[Directions]: Each line of the material below that holds the word "only" needs to be copied.

-- Supplied material follows --

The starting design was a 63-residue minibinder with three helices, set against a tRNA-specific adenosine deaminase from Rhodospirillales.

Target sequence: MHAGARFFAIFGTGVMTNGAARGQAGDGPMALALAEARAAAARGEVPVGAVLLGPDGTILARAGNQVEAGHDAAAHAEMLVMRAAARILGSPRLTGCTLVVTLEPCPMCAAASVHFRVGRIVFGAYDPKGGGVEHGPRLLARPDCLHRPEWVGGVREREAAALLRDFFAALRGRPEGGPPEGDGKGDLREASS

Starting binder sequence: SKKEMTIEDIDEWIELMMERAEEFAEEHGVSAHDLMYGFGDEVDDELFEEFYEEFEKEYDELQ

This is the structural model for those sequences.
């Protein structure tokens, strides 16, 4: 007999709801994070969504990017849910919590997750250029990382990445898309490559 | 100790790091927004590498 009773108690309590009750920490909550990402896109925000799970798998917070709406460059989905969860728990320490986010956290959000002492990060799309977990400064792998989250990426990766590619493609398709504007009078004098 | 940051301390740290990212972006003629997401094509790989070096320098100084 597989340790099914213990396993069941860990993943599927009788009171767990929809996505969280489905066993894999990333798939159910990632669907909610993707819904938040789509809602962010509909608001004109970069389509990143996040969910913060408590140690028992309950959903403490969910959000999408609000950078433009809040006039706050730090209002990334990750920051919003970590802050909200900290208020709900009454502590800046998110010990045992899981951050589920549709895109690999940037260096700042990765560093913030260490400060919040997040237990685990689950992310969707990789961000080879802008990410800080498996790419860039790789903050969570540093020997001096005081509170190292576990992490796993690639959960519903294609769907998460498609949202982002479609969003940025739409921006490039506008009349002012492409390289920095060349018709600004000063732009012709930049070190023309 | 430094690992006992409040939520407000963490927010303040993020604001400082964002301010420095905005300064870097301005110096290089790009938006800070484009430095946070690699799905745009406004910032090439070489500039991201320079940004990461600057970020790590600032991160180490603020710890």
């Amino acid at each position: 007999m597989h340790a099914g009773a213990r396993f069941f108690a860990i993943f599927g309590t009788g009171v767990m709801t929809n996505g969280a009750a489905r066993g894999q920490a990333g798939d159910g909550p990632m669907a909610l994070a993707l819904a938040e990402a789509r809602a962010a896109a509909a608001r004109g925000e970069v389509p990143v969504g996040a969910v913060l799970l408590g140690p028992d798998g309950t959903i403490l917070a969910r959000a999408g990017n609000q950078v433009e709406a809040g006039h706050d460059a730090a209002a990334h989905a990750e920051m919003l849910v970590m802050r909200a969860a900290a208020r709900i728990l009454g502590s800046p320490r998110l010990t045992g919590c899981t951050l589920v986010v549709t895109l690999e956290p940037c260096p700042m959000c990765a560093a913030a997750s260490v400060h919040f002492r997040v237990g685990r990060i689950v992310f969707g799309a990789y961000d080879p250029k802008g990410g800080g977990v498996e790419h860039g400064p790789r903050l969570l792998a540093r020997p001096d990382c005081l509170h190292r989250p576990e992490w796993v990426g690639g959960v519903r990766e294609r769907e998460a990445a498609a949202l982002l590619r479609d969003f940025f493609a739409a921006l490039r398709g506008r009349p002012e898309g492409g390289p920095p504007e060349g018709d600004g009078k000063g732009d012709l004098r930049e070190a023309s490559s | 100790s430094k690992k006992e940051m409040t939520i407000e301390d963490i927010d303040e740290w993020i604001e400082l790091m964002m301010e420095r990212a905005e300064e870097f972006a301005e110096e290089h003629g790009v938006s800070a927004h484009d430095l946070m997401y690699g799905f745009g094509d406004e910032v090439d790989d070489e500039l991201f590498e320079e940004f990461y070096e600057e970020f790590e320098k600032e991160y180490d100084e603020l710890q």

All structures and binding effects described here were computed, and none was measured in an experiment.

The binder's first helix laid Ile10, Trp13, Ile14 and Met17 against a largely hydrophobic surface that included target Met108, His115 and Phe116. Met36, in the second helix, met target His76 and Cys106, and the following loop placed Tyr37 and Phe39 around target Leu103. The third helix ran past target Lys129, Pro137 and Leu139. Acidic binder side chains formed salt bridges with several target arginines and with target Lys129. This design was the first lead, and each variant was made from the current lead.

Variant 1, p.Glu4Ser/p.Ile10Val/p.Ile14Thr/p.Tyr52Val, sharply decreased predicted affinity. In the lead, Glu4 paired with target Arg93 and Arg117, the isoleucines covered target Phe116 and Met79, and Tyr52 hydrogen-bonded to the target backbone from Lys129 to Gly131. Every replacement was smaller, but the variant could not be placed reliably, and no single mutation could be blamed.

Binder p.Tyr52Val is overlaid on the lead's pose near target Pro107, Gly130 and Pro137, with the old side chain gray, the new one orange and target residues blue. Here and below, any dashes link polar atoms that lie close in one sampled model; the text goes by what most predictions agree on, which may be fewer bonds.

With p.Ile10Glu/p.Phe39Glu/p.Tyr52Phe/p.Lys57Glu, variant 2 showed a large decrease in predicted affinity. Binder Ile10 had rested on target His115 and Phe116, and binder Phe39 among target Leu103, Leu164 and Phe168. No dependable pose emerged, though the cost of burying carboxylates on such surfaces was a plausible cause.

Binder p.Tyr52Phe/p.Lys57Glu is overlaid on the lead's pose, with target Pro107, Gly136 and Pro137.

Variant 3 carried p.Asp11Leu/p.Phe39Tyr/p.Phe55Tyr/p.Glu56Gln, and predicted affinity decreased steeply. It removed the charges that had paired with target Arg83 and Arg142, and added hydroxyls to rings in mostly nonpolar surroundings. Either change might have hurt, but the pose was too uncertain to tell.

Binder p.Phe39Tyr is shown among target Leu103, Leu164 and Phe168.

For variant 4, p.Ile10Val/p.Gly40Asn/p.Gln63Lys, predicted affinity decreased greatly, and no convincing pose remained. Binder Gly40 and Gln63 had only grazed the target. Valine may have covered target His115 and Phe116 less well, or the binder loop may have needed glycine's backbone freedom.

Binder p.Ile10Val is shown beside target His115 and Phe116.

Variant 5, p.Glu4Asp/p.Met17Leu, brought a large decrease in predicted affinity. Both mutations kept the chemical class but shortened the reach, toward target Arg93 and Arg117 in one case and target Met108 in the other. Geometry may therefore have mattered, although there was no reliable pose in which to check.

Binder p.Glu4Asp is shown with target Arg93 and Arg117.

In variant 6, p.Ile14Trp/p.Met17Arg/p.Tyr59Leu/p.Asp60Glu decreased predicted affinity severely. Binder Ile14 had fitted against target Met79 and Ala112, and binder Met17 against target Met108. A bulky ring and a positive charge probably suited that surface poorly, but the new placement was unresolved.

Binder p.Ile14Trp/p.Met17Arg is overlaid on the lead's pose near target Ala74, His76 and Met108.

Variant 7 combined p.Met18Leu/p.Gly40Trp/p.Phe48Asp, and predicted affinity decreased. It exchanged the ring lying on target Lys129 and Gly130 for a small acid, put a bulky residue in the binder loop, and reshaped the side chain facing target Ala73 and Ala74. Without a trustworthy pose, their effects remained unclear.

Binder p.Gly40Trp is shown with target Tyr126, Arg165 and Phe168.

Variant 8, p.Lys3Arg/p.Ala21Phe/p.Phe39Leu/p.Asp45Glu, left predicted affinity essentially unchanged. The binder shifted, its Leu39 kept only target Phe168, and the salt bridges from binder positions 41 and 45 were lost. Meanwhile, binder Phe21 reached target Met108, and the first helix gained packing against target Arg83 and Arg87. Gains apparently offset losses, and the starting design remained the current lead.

-- Supplied material concluded --

[Solution to the problem]:
For variant 4, p.Ile10Val/p.Gly40Asn/p.Gln63Lys, predicted affinity decreased greatly, and no convincing pose remained. Binder Gly40 and Gln63 had only grazed the target. Valine may have covered target His115 and Phe116 less well, or the binder loop may have needed glycine's backbone freedom.
Variant 8, p.Lys3Arg/p.Ala21Phe/p.Phe39Leu/p.Asp45Glu, left predicted affinity essentially unchanged. The binder shifted, its Leu39 kept only target Phe168, and the salt bridges from binder positions 41 and 45 were lost. Meanwhile, binder Phe21 reached target Met108, and the first helix gained packing against target Arg83 and Arg87. Gains apparently offset losses, and the starting design remained the current lead.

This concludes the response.